I believe I was talking about competence rather than size.

Popular is an association of banks and Santandar is the 2nd or 3rd largest in Europe.

It's like the Swiss, they manage 70% of the world's wealth for a reason; they're competent, but certainly not the largest.

David Seaton's Newslinks said...

When we talk about banks as components of a major economy, I think we mean their social function, not just their opaqueness in protecting tax-evasion. Spanish banking is retail banking and they are totally competent at taking care of people's, savings and supplying credit to families and business.
BTW: Banco Popular is run by the Opus Dei

Anonymous said...

We banked at the Popular @ their Riva del Garda branch. I didn't know about Opus Dei, not sure of the relevance but we're not going to rely upon the cliche that the Italians are 'so corrupt'...no, no, no, not with what I've seen front row center, mio marito owned a public company in the States. Now THAT was unethical behavior...we've not started over, privately, sensibly.

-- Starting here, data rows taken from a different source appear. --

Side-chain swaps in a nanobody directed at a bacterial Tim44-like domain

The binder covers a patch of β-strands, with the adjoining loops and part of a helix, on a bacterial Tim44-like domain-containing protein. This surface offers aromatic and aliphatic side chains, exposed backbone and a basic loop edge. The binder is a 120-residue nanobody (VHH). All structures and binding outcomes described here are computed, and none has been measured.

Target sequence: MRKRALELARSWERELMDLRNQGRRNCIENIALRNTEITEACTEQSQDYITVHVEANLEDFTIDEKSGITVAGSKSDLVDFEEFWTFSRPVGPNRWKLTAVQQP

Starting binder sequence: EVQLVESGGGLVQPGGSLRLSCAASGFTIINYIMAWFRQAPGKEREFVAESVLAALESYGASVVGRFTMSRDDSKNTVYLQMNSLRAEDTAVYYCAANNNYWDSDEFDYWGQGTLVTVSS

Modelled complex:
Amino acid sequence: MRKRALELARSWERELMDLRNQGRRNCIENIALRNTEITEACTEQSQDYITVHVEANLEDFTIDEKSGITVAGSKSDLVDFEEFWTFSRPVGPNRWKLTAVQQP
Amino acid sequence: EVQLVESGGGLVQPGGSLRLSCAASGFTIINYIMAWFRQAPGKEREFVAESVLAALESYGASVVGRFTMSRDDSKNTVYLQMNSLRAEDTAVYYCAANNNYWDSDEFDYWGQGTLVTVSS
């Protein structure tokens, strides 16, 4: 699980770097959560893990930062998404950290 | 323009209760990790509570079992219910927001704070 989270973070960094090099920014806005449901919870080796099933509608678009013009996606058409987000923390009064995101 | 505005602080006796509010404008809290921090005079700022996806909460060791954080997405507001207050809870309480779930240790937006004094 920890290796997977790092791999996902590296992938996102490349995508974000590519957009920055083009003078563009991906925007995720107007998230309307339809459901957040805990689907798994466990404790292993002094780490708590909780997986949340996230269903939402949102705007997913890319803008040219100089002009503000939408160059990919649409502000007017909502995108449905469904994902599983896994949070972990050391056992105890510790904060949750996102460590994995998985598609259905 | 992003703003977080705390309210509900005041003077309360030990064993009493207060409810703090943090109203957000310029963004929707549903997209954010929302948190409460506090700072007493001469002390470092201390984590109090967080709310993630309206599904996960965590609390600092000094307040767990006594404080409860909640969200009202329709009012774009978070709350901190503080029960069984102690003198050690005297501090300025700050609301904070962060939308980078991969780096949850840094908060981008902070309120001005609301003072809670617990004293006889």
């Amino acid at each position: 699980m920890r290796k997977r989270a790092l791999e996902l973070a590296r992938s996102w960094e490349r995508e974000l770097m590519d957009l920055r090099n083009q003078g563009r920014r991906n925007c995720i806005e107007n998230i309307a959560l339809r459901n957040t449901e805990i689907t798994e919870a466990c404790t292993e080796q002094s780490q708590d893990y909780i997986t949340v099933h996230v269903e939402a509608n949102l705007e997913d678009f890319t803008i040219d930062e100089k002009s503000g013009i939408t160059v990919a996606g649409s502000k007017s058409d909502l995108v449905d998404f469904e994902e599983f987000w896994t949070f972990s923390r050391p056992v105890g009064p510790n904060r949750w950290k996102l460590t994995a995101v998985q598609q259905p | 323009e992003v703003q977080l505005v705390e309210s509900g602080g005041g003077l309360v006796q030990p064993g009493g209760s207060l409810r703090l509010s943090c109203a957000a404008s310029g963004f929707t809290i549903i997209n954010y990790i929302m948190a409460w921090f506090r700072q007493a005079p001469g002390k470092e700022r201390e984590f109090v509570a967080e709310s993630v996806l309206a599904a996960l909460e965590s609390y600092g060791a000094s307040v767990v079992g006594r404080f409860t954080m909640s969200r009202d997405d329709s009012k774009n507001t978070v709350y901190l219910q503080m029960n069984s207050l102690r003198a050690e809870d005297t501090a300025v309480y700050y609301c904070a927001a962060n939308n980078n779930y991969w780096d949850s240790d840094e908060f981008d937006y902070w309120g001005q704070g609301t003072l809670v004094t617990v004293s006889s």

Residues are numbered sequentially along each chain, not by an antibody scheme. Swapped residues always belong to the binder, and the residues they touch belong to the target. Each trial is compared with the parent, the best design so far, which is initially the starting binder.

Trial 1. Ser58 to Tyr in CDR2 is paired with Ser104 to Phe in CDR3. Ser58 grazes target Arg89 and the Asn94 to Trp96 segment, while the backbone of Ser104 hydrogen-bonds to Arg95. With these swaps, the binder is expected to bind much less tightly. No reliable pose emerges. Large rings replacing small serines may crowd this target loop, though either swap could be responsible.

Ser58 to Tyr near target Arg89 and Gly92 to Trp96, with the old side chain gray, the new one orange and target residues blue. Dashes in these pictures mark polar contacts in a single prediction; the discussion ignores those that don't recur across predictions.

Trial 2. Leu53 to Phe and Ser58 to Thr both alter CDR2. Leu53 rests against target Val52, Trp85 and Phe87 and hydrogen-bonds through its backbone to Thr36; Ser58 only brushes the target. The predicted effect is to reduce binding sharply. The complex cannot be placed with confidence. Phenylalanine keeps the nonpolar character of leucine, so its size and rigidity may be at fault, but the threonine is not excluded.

You have every right to defend Spanish banking, I'm sure it's great, although I think the tax evasion comment unnecessary. If I had any money I'd put it in an Austrian or Swiss bank only because I've had to set up shop in many countries and find them the most competent. Not because I wish to evade taxes.

That's why you have Austrian banking theories, but then, that's as unnecessary as my Spain/Italy comparison, isn't it, which you can delete, David, svp, as I was having problems posting last nite due to getting thrown offline...hence the newly written post without the 'snarky' comparison.



Olé!

David Seaton's Newslinks said...

Bailey,
No problemo.
All the best!

Marcy said...

Your post reminds me of my family history during The Great Depression; when times got tough family members went home to the farm in Massachusetts. Not many family farms to go home to now of course, one of the many ways we've sacrificed quality of life for a higher so-called standard of living?

Anonymous said...

Marcy, it isn't too late to start a new family farm. But choose a warm place. It is so much easier there.